## Goal of the exercise
Each line below must be transcribed exactly, and no picture may appear in the transcription.

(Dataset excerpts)
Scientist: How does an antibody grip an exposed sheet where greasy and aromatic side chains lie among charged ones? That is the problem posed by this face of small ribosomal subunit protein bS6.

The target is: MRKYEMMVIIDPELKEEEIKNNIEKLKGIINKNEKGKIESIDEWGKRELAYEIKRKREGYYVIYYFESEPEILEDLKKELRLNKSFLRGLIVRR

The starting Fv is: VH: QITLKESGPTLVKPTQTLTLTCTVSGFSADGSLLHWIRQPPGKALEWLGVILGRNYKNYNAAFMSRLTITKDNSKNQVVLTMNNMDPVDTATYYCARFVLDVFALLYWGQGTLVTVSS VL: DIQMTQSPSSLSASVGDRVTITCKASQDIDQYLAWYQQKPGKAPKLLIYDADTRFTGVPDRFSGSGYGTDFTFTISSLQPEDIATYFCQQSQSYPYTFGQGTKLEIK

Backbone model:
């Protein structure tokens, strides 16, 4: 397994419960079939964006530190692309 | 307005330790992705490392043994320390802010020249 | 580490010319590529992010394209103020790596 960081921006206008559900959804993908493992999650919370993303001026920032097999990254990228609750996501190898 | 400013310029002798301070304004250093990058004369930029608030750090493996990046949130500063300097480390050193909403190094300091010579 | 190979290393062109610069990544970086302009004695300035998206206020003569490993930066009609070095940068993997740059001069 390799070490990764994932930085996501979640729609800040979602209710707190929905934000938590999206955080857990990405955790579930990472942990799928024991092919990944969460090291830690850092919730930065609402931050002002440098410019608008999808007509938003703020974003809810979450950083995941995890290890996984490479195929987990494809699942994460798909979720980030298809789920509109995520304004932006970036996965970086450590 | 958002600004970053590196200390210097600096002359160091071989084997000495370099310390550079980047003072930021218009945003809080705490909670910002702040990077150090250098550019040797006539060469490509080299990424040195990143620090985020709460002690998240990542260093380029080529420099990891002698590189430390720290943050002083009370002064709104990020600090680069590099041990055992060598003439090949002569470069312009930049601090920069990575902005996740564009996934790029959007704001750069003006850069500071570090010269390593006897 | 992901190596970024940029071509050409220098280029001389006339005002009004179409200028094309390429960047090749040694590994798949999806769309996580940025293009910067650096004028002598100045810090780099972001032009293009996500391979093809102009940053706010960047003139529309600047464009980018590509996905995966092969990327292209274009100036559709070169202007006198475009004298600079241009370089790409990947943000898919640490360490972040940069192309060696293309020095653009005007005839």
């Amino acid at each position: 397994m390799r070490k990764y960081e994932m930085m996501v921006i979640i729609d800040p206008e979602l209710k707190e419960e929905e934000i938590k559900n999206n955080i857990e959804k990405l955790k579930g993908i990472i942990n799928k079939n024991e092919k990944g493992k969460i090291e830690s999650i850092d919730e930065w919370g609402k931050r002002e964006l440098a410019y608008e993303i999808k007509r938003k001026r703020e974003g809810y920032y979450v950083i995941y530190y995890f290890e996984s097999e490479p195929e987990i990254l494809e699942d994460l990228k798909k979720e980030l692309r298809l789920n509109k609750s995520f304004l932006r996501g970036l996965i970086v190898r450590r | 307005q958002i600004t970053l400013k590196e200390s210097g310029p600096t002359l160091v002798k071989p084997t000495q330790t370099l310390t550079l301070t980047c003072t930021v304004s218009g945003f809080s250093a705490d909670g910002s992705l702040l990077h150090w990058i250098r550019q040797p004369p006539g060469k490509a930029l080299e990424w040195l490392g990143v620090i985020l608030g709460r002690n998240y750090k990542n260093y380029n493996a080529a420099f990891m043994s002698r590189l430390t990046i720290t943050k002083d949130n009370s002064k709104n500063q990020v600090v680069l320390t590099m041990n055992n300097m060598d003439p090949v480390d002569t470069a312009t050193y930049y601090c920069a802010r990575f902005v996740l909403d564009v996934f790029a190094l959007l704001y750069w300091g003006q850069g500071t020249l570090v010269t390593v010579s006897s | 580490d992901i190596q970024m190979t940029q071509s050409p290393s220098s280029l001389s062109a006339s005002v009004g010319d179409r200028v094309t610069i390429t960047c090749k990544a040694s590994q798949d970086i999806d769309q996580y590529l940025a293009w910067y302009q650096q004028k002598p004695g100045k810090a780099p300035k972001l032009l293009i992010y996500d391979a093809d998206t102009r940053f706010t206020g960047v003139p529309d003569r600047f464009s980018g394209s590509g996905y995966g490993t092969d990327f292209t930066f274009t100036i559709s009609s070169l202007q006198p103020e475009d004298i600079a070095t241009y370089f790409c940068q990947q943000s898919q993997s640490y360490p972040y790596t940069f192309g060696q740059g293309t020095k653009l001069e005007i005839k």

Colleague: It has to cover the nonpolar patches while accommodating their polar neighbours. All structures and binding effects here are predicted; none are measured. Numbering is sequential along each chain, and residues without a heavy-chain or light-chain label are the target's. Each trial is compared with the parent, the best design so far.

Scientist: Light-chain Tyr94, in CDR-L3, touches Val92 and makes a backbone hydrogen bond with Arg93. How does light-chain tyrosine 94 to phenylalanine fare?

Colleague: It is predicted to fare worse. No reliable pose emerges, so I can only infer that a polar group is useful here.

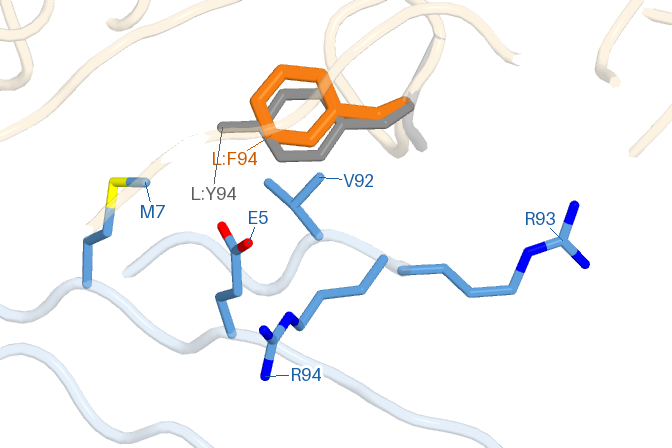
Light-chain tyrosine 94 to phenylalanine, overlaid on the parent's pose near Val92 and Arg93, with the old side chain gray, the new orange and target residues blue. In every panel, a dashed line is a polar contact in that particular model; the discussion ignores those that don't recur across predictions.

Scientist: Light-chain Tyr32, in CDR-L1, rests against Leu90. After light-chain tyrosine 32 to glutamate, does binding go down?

## Answer section
Scientist: How does an antibody grip an exposed sheet where greasy and aromatic side chains lie among charged ones? That is the problem posed by this face of small ribosomal subunit protein bS6.

The target is: MRKYEMMVIIDPELKEEEIKNNIEKLKGIINKNEKGKIESIDEWGKRELAYEIKRKREGYYVIYYFESEPEILEDLKKELRLNKSFLRGLIVRR

The starting Fv is: VH: QITLKESGPTLVKPTQTLTLTCTVSGFSADGSLLHWIRQPPGKALEWLGVILGRNYKNYNAAFMSRLTITKDNSKNQVVLTMNNMDPVDTATYYCARFVLDVFALLYWGQGTLVTVSS VL: DIQMTQSPSSLSASVGDRVTITCKASQDIDQYLAWYQQKPGKAPKLLIYDADTRFTGVPDRFSGSGYGTDFTFTISSLQPEDIATYFCQQSQSYPYTFGQGTKLEIK

Backbone model:
């Protein structure tokens, strides 16, 4: 397994419960079939964006530190692309 | 307005330790992705490392043994320390802010020249 | 580490010319590529992010394209103020790596 960081921006206008559900959804993908493992999650919370993303001026920032097999990254990228609750996501190898 | 400013310029002798301070304004250093990058004369930029608030750090493996990046949130500063300097480390050193909403190094300091010579 | 190979290393062109610069990544970086302009004695300035998206206020003569490993930066009609070095940068993997740059001069 390799070490990764994932930085996501979640729609800040979602209710707190929905934000938590999206955080857990990405955790579930990472942990799928024991092919990944969460090291830690850092919730930065609402931050002002440098410019608008999808007509938003703020974003809810979450950083995941995890290890996984490479195929987990494809699942994460798909979720980030298809789920509109995520304004932006970036996965970086450590 | 958002600004970053590196200390210097600096002359160091071989084997000495370099310390550079980047003072930021218009945003809080705490909670910002702040990077150090250098550019040797006539060469490509080299990424040195990143620090985020709460002690998240990542260093380029080529420099990891002698590189430390720290943050002083009370002064709104990020600090680069590099041990055992060598003439090949002569470069312009930049601090920069990575902005996740564009996934790029959007704001750069003006850069500071570090010269390593006897 | 992901190596970024940029071509050409220098280029001389006339005002009004179409200028094309390429960047090749040694590994798949999806769309996580940025293009910067650096004028002598100045810090780099972001032009293009996500391979093809102009940053706010960047003139529309600047464009980018590509996905995966092969990327292209274009100036559709070169202007006198475009004298600079241009370089790409990947943000898919640490360490972040940069192309060696293309020095653009005007005839």
């Amino acid at each position: 397994m390799r070490k990764y960081e994932m930085m996501v921006i979640i729609d800040p206008e979602l209710k707190e419960e929905e934000i938590k559900n999206n955080i857990e959804k990405l955790k579930g993908i990472i942990n799928k079939n024991e092919k990944g493992k969460i090291e830690s999650i850092d919730e930065w919370g609402k931050r002002e964006l440098a410019y608008e993303i999808k007509r938003k001026r703020e974003g809810y920032y979450v950083i995941y530190y995890f290890e996984s097999e490479p195929e987990i990254l494809e699942d994460l990228k798909k979720e980030l692309r298809l789920n509109k609750s995520f304004l932006r996501g970036l996965i970086v190898r450590r | 307005q958002i600004t970053l400013k590196e200390s210097g310029p600096t002359l160091v002798k071989p084997t000495q330790t370099l310390t550079l301070t980047c003072t930021v304004s218009g945003f809080s250093a705490d909670g910002s992705l702040l990077h150090w990058i250098r550019q040797p004369p006539g060469k490509a930029l080299e990424w040195l490392g990143v620090i985020l608030g709460r002690n998240y750090k990542n260093y380029n493996a080529a420099f990891m043994s002698r590189l430390t990046i720290t943050k002083d949130n009370s002064k709104n500063q990020v600090v680069l320390t590099m041990n055992n300097m060598d003439p090949v480390d002569t470069a312009t050193y930049y601090c920069a802010r990575f902005v996740l909403d564009v996934f790029a190094l959007l704001y750069w300091g003006q850069g500071t020249l570090v010269t390593v010579s006897s | 580490d992901i190596q970024m190979t940029q071509s050409p290393s220098s280029l001389s062109a006339s005002v009004g010319d179409r200028v094309t610069i390429t960047c090749k990544a040694s590994q798949d970086i999806d769309q996580y590529l940025a293009w910067y302009q650096q004028k002598p004695g100045k810090a780099p300035k972001l032009l293009i992010y996500d391979a093809d998206t102009r940053f706010t206020g960047v003139p529309d003569r600047f464009s980018g394209s590509g996905y995966g490993t092969d990327f292209t930066f274009t100036i559709s009609s070169l202007q006198p103020e475009d004298i600079a070095t241009y370089f790409c940068q990947q943000s898919q993997s640490y360490p972040y790596t940069f192309g060696q740059g293309t020095k653009l001069e005007i005839k």

Colleague: It has to cover the nonpolar patches while accommodating their polar neighbours. All structures and binding effects here are predicted; none are measured. Numbering is sequential along each chain, and residues without a heavy-chain or light-chain label are the target's. Each trial is compared with the parent, the best design so far.

Scientist: Light-chain Tyr94, in CDR-L3, touches Val92 and makes a backbone hydrogen bond with Arg93. How does light-chain tyrosine 94 to phenylalanine fare?

Colleague: It is predicted to fare worse. No reliable pose emerges, so I can only infer that a polar group is useful here.

Light-chain tyrosine 94 to phenylalanine, overlaid on the parent's pose near Val92 and Arg93, with the old side chain gray, the new orange and target residues blue. In every panel, a dashed line is a polar contact in that particular model; the discussion ignores those that don't recur across predictions.

Scientist: Light-chain Tyr32, in CDR-L1, rests against Leu90. After light-chain tyrosine 32 to glutamate, does binding go down?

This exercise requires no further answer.